_EXERCISE:_
Return, from the listing that follows, each line containing the word "sequence".

_GIVEN ENTRIES:_
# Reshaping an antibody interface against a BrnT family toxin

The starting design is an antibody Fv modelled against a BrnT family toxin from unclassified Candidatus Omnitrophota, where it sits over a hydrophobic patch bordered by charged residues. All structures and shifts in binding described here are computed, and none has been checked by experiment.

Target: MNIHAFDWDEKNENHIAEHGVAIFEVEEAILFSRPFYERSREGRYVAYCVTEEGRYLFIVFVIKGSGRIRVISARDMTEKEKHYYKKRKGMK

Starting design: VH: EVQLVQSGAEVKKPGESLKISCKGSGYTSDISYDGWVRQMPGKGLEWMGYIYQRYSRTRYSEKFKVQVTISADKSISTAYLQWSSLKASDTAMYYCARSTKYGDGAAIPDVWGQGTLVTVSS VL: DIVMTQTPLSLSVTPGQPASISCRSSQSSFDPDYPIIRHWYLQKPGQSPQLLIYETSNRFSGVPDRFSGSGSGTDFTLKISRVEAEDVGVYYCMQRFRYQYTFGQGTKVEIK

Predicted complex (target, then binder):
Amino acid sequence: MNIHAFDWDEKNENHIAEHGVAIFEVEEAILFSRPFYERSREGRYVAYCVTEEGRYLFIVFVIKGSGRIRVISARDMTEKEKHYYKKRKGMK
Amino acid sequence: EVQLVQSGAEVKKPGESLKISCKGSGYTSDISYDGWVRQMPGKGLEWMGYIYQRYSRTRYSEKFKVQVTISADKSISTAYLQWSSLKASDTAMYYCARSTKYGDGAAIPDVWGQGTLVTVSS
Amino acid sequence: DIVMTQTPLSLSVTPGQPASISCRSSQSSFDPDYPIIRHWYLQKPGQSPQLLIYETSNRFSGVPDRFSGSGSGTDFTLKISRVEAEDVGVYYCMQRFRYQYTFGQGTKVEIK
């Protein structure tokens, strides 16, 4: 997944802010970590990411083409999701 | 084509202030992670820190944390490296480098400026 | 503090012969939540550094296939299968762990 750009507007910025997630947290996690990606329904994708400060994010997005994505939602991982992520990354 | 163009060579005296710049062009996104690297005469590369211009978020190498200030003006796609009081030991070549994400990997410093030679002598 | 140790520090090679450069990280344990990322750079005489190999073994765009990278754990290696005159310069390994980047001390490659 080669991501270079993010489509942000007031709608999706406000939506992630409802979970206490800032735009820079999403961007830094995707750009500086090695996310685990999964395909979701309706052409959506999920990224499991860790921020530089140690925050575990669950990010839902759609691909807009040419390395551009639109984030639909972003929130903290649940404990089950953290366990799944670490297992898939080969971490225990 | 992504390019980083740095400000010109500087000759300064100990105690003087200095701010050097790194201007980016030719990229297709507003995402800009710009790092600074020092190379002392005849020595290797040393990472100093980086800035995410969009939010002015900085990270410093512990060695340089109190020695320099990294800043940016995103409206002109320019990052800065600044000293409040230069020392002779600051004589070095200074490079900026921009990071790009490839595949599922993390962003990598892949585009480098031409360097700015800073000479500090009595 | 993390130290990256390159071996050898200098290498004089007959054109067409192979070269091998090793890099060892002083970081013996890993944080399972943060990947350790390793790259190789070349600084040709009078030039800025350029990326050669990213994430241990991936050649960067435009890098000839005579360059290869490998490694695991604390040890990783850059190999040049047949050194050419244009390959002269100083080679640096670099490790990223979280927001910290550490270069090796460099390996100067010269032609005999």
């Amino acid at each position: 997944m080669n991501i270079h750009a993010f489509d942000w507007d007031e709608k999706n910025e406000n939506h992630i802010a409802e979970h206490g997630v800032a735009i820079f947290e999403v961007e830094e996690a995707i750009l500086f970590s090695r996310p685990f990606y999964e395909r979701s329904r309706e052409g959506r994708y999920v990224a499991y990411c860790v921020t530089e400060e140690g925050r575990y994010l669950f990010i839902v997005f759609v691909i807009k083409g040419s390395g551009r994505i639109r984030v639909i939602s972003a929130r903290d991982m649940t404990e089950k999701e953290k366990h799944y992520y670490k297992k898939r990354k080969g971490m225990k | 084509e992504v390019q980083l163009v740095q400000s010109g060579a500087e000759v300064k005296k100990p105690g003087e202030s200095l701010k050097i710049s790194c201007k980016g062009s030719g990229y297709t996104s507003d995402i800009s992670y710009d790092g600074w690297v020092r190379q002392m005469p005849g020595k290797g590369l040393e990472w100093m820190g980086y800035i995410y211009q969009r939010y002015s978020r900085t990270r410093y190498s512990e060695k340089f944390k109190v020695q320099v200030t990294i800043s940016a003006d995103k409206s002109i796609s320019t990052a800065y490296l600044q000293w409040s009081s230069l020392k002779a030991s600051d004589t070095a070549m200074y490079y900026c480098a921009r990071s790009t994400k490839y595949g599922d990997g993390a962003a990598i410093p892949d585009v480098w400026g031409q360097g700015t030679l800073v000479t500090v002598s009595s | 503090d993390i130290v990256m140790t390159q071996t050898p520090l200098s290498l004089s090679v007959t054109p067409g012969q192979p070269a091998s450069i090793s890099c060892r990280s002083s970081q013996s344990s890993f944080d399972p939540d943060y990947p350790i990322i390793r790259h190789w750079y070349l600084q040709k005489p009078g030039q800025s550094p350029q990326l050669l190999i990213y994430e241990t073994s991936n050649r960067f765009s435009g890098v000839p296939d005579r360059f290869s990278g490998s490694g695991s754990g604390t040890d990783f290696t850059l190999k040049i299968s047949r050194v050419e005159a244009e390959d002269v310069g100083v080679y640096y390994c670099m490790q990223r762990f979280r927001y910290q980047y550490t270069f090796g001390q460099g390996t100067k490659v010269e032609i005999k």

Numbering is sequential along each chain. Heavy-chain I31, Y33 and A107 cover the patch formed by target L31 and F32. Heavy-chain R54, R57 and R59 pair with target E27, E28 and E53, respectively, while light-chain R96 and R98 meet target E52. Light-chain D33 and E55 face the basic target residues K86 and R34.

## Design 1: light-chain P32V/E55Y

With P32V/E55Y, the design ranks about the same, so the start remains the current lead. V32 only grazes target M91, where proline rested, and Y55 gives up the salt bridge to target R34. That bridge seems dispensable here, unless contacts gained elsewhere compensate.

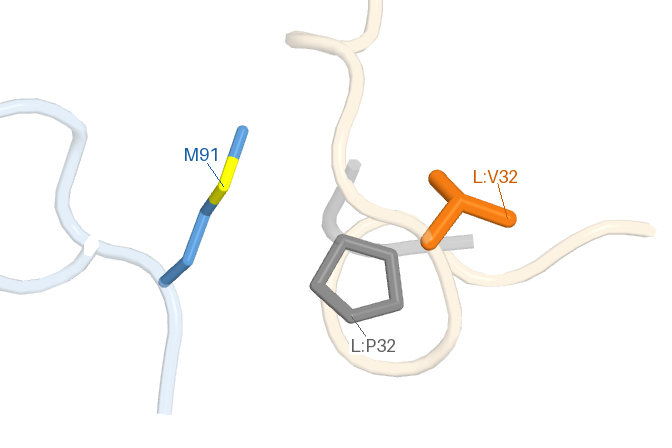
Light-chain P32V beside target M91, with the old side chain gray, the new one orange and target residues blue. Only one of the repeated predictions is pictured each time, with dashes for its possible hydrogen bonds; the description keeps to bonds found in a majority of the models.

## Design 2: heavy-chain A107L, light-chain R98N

_SOLUTION TO THE EXERCISE:_
Amino acid sequence: MNIHAFDWDEKNENHIAEHGVAIFEVEEAILFSRPFYERSREGRYVAYCVTEEGRYLFIVFVIKGSGRIRVISARDMTEKEKHYYKKRKGMK
Amino acid sequence: EVQLVQSGAEVKKPGESLKISCKGSGYTSDISYDGWVRQMPGKGLEWMGYIYQRYSRTRYSEKFKVQVTISADKSISTAYLQWSSLKASDTAMYYCARSTKYGDGAAIPDVWGQGTLVTVSS
Amino acid sequence: DIVMTQTPLSLSVTPGQPASISCRSSQSSFDPDYPIIRHWYLQKPGQSPQLLIYETSNRFSGVPDRFSGSGSGTDFTLKISRVEAEDVGVYYCMQRFRYQYTFGQGTKVEIK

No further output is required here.